Degree, a brand of Unilever, is seen on display in a store in Manhattan, New York City, U.S., March 24, 2022.
Degree, a brand of Unilever, is seen on display in a store in Manhattan, New York City, U.S., March 24, 2022. Reuters / ANDREW KELLY

As commodities - from crude oil to sunflower oil - remain in short supply, Britain's Unilever has changed the ingredient makeup for some of its products like deodorants and packaged food to cut costs and mitigate supply constraints.

The ability to switch ingredients and materials, something consumer goods manufacturers traditionally find difficult, became even more valuable after Russia's invasion of Ukraine led to commodity prices hitting multi-year highs.

In April, Unilever boss Alan Jope said the company had begun altering some of its recipes so it could use rapeseeed oil instead of sunflower oil, which had become scarce since the invasion. Ukraine typically produces about half the world's exports of sunflower oil.

According to Unilever's head of research and development, Richard Slater, the maker of Dove soap and Knorr stock cubes is not stopping there.

"Globally, there was a shortage of silicon so we were looking at our deodorant and making sure that we looked at the formulations there...to use less ingredients that are under pressure," Slater said in an interview.

Unilever, which makes Rexona, Dove, Axe and Lynx deodorants, dealt with this issue last year, he said.

In its home and beauty care businesses, the company has also been trying to reduce its products' reliance on petrochemicals and make them more sustainable.

"That has a double benefit if you can get a better product that is more sustainable, but also reduce the pressure on some of those ingredients under cost pressure," Slater said.

Many packaged goods makers have tried to wean themselves off palm oil, which has been blamed for deforestation and labor abuses, but is used in everything from P&G's Tide pods to Ferrero's Nutella.

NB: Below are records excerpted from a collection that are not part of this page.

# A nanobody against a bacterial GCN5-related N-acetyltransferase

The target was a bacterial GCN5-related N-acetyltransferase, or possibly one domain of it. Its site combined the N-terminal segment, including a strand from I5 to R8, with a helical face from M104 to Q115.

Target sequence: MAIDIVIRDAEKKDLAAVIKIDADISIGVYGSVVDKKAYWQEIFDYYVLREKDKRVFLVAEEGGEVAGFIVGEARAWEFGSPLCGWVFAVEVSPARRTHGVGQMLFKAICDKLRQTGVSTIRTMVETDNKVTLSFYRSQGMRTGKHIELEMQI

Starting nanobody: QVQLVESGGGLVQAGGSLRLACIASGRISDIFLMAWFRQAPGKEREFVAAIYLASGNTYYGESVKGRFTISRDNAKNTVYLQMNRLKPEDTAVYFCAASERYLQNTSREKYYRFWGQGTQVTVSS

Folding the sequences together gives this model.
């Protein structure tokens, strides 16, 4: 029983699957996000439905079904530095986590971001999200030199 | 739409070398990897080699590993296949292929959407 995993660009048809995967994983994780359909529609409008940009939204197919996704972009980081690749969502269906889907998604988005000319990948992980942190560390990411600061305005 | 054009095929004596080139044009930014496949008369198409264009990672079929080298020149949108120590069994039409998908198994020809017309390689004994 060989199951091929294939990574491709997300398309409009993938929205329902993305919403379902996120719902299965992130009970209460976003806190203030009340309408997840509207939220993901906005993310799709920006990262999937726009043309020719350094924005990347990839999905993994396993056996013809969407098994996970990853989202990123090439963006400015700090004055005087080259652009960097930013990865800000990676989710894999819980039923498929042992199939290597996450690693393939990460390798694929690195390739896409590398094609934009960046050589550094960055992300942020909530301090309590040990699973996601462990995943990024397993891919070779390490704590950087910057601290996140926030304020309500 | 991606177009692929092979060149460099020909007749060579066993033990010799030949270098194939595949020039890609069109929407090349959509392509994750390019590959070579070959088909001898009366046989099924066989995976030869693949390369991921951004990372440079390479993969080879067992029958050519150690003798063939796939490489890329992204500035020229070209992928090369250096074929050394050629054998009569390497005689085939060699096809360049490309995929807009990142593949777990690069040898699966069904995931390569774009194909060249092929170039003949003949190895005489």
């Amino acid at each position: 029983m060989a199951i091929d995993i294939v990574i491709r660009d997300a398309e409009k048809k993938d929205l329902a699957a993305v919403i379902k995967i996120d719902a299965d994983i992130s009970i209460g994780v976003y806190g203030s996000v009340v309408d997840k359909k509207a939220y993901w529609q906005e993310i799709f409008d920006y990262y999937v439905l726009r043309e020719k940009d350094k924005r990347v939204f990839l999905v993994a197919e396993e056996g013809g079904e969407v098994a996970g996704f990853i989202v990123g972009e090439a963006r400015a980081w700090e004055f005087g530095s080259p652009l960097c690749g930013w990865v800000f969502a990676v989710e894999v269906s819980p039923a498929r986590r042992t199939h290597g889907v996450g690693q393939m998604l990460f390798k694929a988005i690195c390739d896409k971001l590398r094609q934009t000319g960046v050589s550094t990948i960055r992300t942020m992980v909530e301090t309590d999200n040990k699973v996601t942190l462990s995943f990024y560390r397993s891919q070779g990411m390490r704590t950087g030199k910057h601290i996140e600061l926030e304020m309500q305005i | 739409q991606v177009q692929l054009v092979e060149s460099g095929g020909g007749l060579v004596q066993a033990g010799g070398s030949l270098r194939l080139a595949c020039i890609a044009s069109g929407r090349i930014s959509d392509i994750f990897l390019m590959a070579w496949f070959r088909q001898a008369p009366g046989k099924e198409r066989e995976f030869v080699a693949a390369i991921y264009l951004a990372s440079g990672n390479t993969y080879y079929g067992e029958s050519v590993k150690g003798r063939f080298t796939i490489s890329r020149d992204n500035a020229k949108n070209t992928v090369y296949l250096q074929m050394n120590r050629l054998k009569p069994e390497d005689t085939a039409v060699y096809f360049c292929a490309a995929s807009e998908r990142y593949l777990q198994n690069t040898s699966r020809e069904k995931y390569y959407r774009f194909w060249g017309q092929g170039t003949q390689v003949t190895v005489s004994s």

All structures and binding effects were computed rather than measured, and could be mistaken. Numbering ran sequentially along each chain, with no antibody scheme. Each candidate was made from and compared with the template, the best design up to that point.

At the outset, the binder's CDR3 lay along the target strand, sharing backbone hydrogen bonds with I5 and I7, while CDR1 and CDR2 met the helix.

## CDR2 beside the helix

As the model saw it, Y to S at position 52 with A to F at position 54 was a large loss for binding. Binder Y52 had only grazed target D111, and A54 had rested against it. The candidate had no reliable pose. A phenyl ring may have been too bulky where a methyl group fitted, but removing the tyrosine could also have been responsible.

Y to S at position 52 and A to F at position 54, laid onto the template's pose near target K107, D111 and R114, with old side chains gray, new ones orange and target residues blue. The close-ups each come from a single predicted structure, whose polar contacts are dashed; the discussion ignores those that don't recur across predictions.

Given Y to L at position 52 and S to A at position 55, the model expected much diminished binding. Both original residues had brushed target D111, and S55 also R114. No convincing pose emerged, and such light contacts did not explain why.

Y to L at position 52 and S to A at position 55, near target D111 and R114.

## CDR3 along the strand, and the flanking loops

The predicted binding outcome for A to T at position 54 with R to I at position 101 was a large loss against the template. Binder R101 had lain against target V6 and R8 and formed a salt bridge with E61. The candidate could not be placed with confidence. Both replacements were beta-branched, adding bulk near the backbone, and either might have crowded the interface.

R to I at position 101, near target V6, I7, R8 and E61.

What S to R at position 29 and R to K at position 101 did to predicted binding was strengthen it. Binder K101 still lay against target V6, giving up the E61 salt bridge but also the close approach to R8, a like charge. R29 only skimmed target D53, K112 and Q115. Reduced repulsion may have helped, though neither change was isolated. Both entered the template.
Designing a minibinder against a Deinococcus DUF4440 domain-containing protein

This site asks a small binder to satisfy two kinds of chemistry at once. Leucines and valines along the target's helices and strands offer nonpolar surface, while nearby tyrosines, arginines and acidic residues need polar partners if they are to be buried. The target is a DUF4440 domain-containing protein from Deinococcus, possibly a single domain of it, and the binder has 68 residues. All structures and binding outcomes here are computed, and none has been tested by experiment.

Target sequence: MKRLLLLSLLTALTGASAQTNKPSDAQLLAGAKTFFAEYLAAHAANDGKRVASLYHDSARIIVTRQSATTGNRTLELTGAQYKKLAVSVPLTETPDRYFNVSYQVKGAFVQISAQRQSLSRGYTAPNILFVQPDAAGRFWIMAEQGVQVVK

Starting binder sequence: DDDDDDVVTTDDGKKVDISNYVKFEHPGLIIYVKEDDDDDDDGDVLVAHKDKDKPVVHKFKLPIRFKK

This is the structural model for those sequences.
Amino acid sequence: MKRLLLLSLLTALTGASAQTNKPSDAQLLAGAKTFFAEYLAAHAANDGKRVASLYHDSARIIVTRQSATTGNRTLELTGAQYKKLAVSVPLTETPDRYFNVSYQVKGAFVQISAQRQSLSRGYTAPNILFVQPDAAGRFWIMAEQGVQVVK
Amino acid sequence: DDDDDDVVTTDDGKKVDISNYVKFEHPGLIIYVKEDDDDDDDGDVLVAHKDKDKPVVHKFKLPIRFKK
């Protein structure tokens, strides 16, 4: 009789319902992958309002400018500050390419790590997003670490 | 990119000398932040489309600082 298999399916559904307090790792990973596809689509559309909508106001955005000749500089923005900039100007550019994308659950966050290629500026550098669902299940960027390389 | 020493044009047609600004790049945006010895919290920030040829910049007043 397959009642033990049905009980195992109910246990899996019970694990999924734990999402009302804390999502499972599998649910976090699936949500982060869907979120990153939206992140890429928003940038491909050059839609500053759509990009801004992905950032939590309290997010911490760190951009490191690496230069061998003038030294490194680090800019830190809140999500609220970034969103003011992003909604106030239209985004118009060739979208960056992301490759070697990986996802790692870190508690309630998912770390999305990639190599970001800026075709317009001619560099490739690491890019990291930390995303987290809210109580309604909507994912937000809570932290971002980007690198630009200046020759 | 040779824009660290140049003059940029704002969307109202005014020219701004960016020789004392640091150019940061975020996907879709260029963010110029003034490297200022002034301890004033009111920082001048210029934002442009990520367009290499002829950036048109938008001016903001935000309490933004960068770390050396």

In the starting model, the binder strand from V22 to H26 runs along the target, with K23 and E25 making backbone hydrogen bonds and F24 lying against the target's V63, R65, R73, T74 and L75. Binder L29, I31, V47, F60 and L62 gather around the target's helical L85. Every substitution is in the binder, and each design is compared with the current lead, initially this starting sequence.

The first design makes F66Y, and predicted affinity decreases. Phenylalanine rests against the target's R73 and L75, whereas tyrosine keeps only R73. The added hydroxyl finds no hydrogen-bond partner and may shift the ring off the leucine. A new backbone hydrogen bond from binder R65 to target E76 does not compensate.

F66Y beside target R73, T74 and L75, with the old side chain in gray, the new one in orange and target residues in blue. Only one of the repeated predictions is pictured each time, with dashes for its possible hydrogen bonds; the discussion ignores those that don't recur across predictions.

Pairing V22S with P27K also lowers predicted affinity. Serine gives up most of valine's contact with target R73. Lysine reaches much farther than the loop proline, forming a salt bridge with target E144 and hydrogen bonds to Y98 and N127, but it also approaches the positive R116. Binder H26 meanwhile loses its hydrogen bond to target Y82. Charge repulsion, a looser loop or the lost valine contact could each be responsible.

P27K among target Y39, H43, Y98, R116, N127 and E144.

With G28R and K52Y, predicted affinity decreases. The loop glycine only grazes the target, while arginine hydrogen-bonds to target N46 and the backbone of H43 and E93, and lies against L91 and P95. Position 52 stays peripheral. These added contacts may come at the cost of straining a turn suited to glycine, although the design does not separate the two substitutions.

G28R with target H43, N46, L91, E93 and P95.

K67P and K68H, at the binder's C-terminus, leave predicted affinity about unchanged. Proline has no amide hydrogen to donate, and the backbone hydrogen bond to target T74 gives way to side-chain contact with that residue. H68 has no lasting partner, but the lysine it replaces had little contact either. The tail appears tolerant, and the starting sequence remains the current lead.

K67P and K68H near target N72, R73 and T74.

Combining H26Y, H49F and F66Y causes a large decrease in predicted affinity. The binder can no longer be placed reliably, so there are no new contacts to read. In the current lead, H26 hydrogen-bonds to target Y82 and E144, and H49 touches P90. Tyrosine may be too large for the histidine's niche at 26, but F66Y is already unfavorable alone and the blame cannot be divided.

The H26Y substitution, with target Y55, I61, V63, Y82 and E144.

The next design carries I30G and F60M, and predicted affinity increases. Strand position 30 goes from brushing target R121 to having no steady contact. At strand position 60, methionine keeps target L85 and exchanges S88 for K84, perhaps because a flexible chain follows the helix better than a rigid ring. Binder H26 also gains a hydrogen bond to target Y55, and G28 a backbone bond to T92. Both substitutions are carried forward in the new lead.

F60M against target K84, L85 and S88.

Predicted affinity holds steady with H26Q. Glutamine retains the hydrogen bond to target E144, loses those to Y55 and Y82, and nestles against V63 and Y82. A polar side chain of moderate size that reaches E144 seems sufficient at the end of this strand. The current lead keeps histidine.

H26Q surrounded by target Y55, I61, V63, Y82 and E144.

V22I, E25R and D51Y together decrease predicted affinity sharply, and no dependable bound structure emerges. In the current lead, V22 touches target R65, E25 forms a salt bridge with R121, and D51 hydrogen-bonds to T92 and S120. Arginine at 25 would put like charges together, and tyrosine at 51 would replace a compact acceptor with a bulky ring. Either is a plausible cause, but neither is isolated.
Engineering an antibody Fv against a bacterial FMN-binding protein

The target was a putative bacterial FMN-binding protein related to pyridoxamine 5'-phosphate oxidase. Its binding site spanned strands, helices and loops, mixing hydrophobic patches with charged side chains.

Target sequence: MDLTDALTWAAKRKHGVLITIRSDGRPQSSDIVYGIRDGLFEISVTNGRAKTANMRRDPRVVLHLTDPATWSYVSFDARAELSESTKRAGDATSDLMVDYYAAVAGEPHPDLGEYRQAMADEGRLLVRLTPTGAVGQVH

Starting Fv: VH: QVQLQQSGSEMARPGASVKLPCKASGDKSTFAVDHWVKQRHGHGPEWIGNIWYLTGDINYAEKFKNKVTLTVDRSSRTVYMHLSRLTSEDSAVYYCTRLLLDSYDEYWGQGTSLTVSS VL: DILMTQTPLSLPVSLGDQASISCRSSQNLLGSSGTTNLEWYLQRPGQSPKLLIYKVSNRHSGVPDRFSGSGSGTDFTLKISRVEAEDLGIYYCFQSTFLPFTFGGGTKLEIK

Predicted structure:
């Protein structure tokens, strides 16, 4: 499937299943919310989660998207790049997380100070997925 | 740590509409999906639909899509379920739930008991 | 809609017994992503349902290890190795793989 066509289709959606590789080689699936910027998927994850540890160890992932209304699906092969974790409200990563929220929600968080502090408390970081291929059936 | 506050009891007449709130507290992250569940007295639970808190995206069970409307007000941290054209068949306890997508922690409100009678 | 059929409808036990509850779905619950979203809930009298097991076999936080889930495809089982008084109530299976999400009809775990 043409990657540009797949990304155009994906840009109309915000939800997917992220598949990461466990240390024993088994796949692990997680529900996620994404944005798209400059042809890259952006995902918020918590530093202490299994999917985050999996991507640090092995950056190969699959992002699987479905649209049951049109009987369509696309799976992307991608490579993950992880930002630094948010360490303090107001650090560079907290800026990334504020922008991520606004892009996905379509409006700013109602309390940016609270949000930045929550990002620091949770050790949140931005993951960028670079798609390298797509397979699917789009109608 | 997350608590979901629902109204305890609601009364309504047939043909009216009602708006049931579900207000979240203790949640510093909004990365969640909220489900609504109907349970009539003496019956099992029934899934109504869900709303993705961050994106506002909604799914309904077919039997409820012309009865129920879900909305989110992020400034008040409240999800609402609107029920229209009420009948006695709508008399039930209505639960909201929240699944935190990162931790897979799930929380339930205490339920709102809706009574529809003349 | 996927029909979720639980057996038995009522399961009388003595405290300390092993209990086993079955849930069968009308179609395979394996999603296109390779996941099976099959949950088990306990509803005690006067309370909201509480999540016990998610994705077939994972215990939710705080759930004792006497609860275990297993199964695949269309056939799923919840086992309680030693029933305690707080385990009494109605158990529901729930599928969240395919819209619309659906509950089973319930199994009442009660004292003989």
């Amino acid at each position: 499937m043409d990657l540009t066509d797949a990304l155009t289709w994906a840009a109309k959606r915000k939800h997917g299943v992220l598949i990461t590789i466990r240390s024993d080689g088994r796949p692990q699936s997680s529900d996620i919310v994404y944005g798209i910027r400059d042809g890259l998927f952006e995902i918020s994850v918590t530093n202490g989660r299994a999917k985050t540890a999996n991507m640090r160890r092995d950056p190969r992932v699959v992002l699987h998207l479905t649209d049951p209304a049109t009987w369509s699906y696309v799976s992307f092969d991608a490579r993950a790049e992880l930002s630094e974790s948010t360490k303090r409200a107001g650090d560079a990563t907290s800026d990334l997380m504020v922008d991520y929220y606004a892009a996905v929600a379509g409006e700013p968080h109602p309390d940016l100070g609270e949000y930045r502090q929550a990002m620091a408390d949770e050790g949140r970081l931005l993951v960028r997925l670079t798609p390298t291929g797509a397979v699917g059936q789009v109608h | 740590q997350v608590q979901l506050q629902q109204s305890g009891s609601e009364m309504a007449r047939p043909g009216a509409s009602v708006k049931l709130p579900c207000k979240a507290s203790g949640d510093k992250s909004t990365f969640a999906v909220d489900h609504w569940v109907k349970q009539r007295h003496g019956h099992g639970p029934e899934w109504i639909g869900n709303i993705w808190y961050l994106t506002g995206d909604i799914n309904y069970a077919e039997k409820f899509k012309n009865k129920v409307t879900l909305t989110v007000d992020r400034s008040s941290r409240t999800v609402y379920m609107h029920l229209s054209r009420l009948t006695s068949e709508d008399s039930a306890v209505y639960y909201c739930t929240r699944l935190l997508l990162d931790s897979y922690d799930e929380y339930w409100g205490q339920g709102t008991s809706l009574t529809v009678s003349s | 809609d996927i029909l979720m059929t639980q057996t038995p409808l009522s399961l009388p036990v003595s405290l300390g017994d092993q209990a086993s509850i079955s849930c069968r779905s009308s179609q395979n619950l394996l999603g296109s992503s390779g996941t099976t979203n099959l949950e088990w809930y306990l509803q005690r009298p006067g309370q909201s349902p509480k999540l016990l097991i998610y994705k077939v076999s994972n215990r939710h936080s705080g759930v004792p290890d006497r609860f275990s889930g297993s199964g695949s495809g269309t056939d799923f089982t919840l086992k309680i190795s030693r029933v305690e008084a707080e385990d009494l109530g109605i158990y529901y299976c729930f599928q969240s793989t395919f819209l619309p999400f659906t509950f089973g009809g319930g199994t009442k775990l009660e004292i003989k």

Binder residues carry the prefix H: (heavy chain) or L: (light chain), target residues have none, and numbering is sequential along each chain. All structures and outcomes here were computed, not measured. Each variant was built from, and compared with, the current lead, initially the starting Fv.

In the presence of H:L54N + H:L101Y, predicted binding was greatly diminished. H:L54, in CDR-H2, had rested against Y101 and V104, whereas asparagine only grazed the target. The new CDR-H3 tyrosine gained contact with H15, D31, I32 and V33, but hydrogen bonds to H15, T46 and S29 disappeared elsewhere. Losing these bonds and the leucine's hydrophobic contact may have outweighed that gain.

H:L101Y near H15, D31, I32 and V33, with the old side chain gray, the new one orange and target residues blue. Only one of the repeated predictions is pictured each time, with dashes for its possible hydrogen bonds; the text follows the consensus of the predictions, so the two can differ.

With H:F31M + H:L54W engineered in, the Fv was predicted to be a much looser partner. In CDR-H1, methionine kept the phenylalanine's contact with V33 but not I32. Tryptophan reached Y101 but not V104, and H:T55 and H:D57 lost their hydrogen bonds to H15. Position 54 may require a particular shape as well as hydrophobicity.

On Thursday, Unilever said it had tied up with San Diego-based Genomatica to build and commercialize alternatives to palm oil and fossil fuel-derived cleansing ingredients.

"We're not talking about a few thousand tonnes here, we are talking meaningful commercial scale," Slater said, declining to provide details about how much of the new ingredient it plans to produce in the near term.

Sourcing alternatives to palm is also "really important from a supply resilience point of view" due to the pricing around the commodity, Slater added.

Unilever no longer relies solely on manual testing when it changes its formulas. Instead, it digitally models how new ingredients would affect products, Slater said.

For instance, he added, as it alters recipes for shampoos, the company uses robots to try dozens of differently modeled potential products on hair in a matter of hours.